Material provided:
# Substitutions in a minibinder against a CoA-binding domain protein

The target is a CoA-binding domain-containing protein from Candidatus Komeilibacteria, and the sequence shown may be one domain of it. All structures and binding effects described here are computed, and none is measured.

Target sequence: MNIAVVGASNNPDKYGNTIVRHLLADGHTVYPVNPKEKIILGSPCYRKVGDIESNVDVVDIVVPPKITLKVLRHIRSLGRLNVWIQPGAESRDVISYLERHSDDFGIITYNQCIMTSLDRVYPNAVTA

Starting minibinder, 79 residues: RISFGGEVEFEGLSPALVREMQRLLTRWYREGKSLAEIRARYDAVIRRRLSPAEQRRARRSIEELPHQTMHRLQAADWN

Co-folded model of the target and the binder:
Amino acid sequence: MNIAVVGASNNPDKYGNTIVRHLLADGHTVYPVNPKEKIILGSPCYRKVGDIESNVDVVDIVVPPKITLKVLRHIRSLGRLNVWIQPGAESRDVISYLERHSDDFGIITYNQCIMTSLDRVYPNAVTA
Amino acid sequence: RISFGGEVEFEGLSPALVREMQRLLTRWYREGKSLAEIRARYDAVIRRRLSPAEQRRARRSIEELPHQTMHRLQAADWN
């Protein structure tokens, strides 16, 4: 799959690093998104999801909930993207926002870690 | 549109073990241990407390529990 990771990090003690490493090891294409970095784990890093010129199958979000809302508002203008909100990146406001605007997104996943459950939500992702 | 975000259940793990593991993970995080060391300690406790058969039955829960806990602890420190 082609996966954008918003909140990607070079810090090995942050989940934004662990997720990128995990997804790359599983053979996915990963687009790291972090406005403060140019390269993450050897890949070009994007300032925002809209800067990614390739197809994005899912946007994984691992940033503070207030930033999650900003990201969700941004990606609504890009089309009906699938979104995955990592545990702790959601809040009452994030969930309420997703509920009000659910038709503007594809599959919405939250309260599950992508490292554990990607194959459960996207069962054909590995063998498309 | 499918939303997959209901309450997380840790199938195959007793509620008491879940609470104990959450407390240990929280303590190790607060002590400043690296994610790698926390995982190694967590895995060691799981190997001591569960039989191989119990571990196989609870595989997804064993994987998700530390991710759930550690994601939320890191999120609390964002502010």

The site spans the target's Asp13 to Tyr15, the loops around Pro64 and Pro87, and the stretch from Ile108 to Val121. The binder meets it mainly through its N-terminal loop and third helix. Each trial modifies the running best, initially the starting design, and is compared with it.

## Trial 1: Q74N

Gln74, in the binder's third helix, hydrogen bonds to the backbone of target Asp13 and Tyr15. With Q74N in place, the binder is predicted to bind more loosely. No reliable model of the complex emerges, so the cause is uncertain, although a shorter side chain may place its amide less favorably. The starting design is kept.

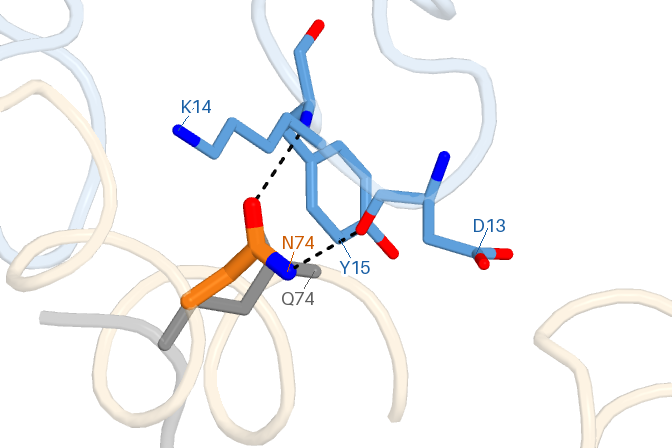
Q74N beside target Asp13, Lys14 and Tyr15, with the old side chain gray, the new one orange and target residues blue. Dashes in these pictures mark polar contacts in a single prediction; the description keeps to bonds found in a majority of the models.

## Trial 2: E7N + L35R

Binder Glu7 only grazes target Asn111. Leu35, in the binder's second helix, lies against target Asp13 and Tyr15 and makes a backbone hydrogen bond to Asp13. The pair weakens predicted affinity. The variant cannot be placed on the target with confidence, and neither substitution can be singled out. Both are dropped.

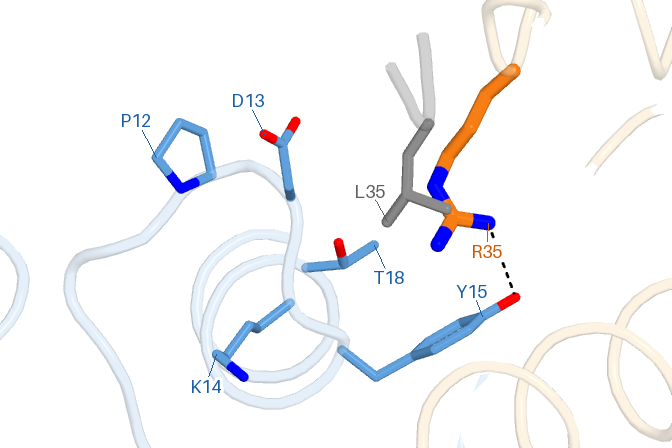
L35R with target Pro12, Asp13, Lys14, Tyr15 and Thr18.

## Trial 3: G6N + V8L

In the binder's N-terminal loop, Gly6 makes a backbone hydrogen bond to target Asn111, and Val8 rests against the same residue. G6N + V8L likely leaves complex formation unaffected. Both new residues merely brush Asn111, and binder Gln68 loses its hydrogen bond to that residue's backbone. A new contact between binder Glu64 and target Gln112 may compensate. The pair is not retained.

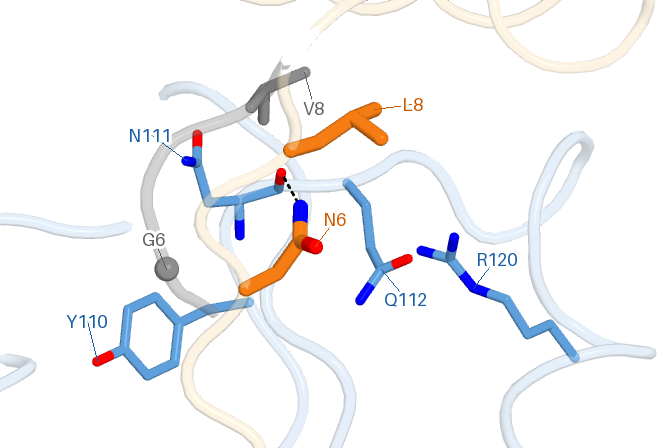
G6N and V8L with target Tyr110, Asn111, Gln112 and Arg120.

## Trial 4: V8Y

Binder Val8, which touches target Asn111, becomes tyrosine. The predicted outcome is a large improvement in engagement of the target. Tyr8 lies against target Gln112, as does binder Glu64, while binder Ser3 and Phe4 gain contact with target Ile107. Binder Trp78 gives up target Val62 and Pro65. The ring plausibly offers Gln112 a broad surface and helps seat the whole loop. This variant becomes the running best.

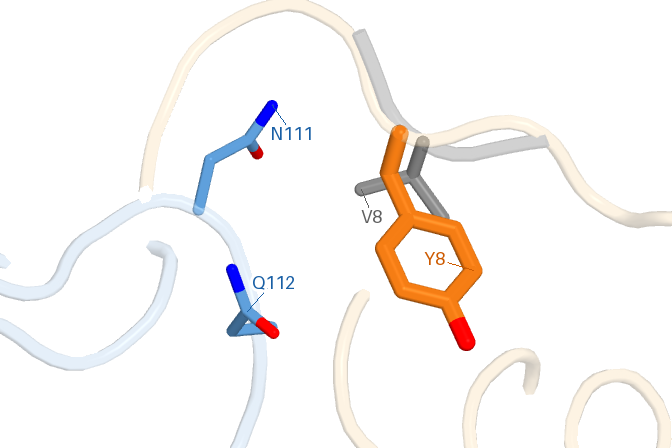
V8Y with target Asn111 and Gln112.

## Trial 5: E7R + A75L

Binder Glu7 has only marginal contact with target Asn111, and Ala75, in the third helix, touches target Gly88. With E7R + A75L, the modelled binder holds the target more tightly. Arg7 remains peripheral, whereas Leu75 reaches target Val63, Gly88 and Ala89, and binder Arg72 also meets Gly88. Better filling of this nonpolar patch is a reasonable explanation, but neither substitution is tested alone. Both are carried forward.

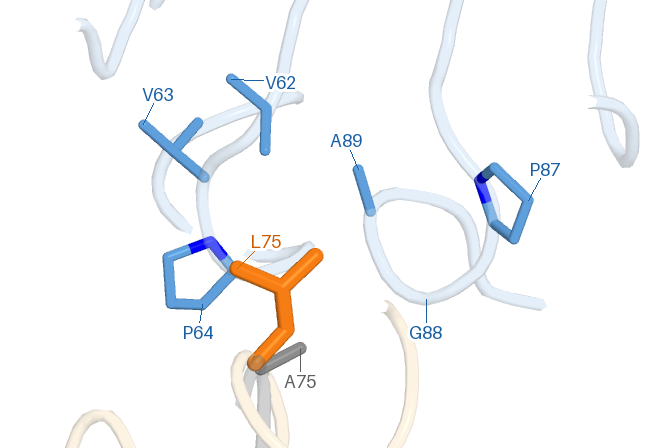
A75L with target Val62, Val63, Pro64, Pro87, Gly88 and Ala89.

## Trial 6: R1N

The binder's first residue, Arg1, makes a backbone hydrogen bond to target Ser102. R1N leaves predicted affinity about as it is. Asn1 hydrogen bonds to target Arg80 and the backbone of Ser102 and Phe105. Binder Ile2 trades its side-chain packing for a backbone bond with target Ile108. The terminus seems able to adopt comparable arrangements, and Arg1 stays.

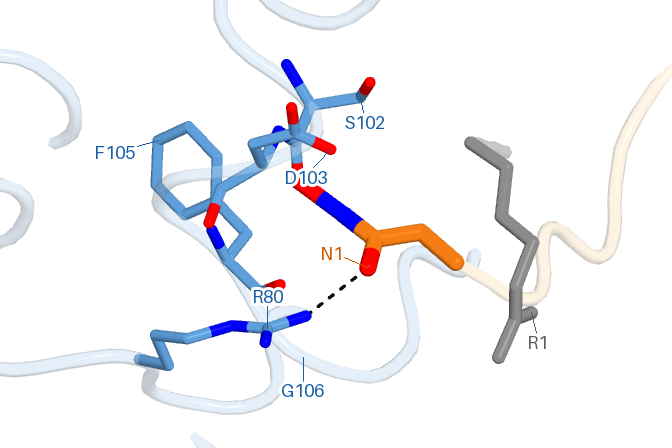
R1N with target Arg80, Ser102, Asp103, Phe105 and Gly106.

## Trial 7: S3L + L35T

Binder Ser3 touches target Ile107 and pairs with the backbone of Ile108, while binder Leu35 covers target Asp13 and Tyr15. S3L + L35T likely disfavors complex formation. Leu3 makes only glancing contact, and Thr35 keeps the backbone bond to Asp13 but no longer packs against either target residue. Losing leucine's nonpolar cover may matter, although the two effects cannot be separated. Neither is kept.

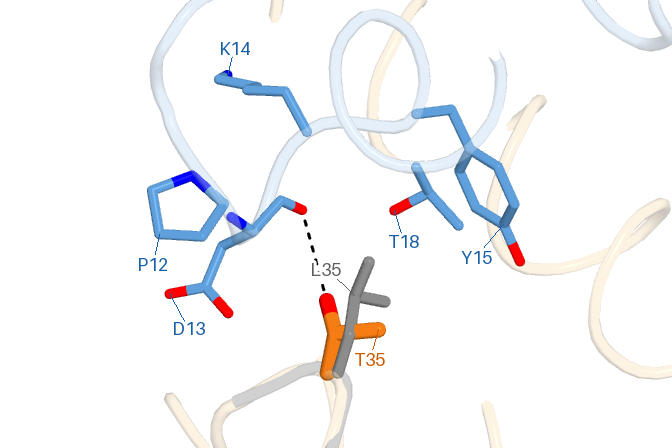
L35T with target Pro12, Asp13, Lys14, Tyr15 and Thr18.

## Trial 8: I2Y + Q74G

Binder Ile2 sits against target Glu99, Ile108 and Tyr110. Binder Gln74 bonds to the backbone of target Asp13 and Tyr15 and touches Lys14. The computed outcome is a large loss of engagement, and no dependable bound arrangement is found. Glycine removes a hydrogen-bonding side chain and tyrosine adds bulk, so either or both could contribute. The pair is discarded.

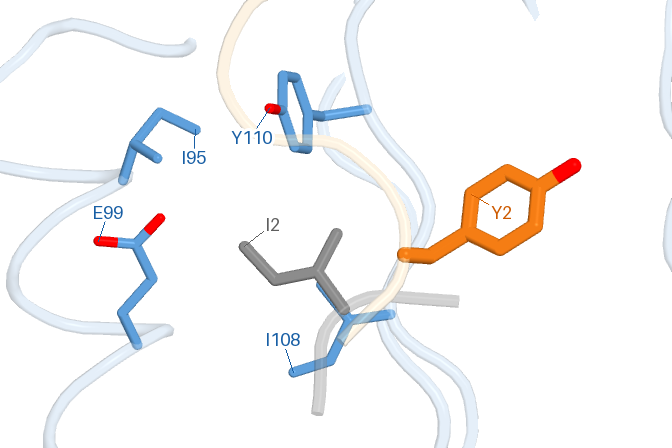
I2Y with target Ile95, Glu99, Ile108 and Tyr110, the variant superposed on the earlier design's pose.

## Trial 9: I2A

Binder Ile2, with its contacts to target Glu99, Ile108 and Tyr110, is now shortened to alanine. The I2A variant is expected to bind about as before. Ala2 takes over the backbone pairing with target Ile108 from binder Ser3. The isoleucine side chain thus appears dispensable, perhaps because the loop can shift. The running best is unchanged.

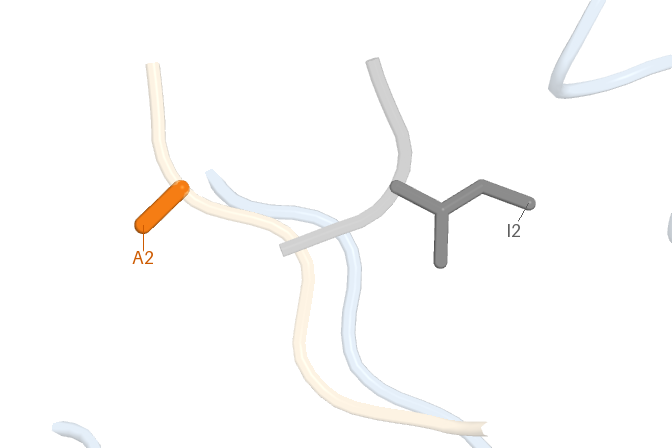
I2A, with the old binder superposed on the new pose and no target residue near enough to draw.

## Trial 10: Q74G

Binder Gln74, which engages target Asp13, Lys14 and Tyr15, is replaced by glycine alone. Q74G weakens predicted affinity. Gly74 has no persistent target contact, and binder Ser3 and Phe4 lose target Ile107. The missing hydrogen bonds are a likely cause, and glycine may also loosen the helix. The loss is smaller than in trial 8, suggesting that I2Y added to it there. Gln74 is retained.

Task description:
For the word "binding", how many lines in the records above contain it? Answer with the number and nothing else.

Answer:
2